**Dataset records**
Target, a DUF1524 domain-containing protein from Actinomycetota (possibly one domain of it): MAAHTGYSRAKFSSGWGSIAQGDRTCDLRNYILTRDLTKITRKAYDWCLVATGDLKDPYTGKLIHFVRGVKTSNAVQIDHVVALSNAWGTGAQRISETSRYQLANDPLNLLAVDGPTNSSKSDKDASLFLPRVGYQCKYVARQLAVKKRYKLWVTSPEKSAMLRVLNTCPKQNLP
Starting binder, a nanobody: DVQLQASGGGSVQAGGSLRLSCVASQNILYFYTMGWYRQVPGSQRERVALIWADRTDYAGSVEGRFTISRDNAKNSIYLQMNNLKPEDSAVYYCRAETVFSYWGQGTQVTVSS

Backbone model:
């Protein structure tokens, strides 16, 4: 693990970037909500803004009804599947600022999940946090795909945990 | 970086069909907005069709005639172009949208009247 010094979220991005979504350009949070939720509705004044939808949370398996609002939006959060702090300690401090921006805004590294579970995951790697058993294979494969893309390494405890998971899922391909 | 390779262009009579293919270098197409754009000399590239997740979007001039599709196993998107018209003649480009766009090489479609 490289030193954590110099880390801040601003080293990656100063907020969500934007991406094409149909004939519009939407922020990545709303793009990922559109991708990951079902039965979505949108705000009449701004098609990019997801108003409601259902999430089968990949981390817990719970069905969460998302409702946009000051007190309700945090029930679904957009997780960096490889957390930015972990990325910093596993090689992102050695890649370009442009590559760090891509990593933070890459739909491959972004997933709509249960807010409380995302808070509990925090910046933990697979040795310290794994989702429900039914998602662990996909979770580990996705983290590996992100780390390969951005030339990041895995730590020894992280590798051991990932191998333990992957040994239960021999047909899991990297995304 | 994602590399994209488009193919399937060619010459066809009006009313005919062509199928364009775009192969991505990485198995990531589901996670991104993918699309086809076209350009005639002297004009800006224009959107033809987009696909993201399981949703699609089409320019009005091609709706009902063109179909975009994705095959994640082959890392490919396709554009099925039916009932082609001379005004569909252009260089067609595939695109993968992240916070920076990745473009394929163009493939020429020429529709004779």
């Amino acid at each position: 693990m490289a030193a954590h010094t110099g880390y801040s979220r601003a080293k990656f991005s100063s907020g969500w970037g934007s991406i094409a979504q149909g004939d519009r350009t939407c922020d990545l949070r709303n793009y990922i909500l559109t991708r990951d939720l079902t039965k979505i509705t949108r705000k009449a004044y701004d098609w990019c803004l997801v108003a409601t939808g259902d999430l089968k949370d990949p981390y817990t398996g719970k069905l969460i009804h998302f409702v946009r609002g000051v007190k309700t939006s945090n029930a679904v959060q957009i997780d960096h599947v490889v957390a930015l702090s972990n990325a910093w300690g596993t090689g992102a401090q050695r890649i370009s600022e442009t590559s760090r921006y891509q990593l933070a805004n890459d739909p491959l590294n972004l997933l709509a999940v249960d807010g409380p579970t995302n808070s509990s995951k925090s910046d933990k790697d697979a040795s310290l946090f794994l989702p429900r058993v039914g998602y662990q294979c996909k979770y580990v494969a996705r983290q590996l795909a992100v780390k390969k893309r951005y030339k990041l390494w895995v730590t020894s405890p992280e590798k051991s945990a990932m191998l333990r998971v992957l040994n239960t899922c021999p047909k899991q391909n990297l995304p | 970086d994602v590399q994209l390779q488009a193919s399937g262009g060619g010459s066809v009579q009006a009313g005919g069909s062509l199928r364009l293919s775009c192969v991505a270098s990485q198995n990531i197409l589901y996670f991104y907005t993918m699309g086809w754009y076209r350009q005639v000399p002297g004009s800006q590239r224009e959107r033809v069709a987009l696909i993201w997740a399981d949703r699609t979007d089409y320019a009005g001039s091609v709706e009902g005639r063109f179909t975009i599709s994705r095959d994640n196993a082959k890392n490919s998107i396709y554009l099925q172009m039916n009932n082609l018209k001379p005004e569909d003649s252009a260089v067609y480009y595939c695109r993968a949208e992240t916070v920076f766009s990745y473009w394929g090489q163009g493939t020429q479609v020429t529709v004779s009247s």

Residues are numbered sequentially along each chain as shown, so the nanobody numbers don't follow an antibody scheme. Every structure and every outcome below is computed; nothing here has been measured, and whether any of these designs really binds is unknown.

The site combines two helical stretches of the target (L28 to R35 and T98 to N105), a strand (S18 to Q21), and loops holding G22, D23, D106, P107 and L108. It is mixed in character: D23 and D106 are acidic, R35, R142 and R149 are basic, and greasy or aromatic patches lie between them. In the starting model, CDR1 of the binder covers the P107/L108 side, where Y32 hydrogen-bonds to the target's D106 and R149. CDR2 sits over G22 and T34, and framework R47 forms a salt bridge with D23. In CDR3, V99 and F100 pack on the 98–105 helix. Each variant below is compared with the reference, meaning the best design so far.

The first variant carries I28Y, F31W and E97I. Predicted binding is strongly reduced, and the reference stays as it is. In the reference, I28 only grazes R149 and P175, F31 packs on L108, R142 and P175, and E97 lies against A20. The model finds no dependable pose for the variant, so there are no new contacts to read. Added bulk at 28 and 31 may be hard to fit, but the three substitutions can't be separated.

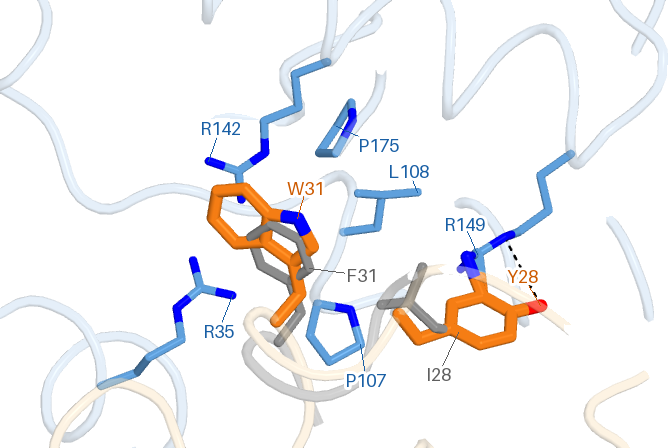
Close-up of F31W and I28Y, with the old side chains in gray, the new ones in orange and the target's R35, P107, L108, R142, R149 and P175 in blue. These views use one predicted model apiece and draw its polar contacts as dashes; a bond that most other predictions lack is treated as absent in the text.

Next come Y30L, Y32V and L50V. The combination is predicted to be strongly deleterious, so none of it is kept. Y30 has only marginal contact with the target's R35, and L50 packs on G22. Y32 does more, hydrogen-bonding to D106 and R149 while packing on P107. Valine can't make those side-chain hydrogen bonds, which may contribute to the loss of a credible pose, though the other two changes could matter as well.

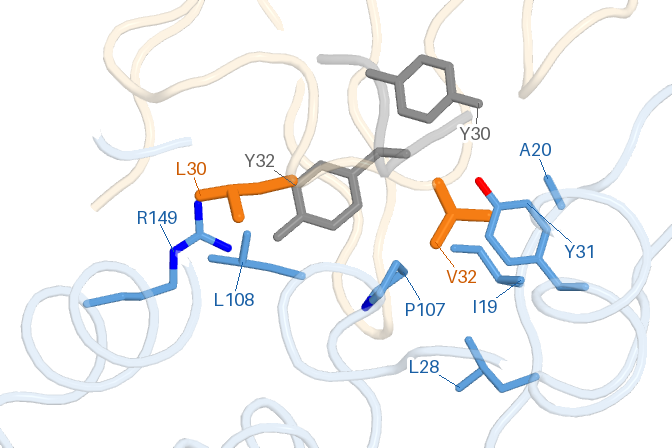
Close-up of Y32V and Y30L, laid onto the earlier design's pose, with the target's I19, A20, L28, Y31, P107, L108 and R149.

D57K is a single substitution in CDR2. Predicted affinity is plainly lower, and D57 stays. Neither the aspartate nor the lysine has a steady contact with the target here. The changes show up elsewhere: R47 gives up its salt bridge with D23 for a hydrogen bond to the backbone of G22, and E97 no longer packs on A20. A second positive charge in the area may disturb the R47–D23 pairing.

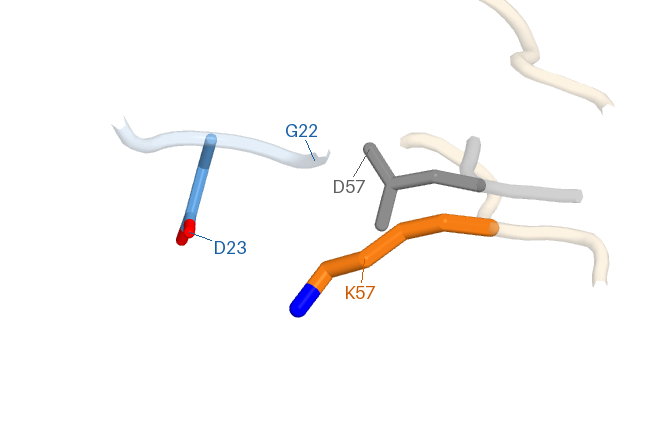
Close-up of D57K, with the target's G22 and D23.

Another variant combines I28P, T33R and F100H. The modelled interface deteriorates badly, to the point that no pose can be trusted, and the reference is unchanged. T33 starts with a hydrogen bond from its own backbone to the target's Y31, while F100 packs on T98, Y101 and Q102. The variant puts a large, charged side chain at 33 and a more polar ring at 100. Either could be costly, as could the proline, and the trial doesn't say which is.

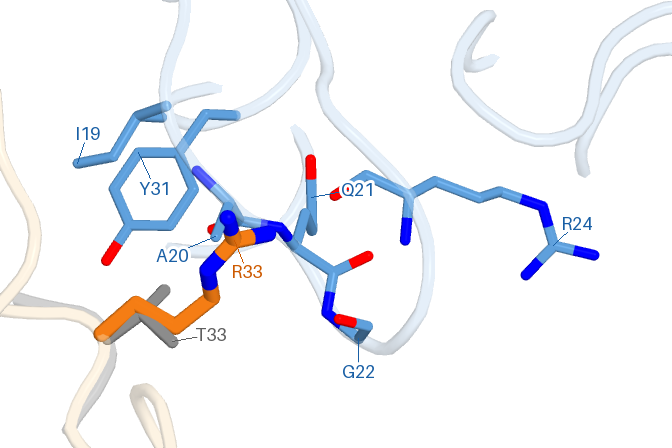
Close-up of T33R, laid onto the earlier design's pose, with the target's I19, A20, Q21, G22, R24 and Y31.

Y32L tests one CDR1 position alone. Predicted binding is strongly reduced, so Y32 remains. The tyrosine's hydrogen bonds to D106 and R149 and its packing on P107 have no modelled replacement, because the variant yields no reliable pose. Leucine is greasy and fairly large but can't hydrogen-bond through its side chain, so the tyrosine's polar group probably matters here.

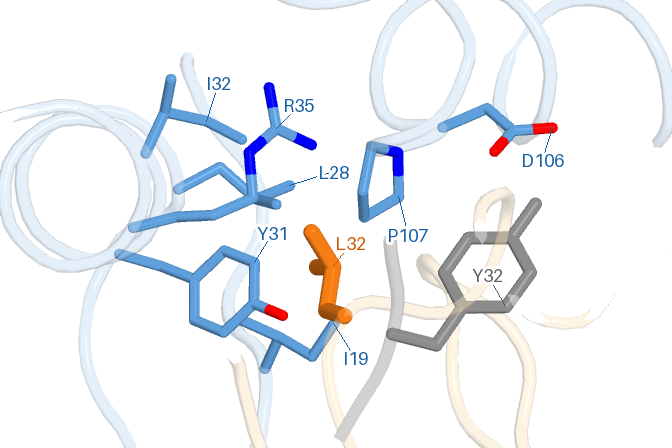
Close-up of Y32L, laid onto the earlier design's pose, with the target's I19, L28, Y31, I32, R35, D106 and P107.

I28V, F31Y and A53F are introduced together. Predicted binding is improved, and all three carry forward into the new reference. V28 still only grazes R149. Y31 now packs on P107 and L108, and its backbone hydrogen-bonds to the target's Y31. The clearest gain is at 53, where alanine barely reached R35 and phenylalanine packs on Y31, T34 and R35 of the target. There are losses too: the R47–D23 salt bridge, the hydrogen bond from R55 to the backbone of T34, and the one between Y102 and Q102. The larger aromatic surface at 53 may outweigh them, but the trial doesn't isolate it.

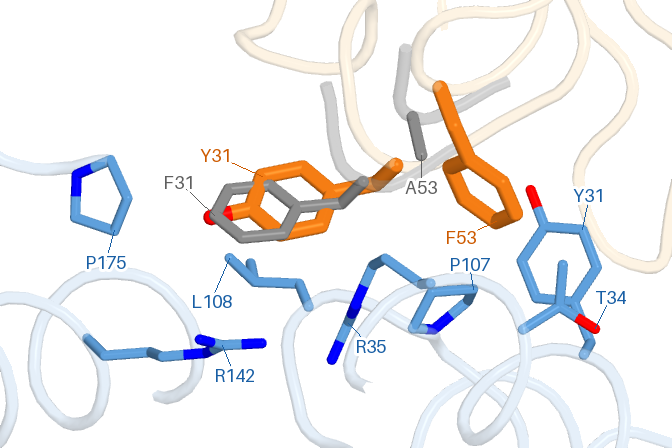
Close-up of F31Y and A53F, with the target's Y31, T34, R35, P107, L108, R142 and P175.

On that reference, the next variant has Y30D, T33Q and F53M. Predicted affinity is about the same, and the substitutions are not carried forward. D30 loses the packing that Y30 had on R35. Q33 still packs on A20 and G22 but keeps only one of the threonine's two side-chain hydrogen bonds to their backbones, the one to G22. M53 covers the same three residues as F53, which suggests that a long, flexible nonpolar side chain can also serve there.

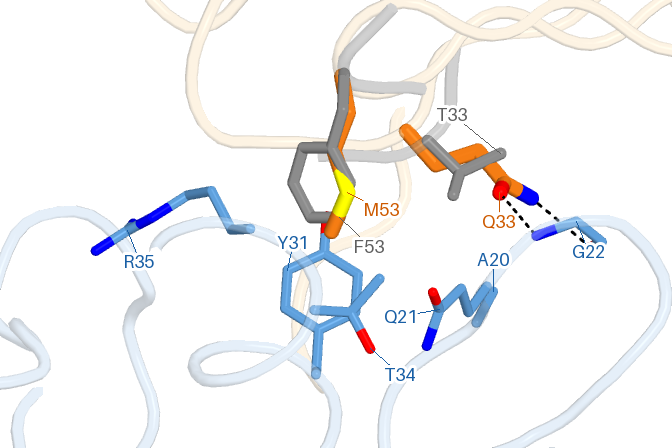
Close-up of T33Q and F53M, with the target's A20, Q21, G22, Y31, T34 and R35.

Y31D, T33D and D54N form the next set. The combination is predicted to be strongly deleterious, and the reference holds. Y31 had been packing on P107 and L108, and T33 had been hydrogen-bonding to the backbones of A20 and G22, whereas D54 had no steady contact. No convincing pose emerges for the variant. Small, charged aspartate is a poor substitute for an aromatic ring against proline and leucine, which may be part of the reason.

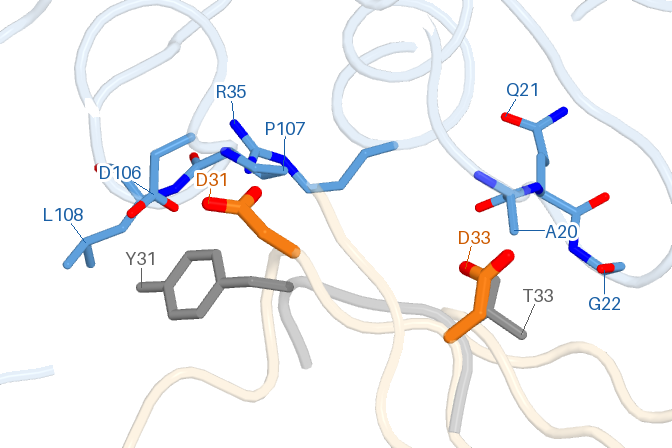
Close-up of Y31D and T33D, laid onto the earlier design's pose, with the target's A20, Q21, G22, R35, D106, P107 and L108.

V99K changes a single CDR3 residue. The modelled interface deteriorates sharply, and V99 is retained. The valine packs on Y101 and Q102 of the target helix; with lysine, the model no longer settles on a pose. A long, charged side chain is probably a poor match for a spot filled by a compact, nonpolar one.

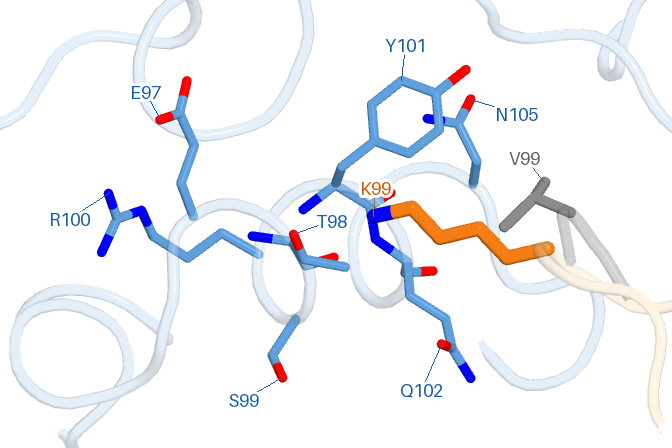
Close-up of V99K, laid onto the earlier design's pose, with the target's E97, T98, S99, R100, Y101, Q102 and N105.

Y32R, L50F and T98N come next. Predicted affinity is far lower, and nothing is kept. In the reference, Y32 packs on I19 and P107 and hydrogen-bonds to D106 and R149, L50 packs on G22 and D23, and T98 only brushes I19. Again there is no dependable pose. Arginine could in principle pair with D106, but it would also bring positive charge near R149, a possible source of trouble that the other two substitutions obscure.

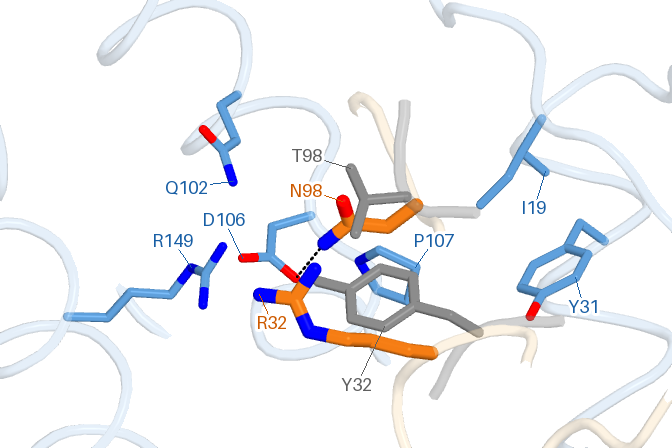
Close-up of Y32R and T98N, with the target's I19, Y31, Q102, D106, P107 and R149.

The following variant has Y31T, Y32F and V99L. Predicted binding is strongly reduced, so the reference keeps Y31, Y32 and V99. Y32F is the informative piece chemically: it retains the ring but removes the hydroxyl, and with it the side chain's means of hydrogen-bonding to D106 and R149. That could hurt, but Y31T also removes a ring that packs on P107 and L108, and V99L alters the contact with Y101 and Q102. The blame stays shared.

**Exercise objective**
Look above for the line containing "Y31D, T33D and", then copy exactly from it through the line containing "Close-up of Y31D", keeping both and leaving out pictures. Add nothing else.

**Exercise result**
Y31D, T33D and D54N form the next set. The combination is predicted to be strongly deleterious, and the reference holds. Y31 had been packing on P107 and L108, and T33 had been hydrogen-bonding to the backbones of A20 and G22, whereas D54 had no steady contact. No convincing pose emerges for the variant. Small, charged aspartate is a poor substitute for an aromatic ring against proline and leucine, which may be part of the reason.

Close-up of Y31D and T33D, laid onto the earlier design's pose, with the target's A20, Q21, G22, R35, D106, P107 and L108.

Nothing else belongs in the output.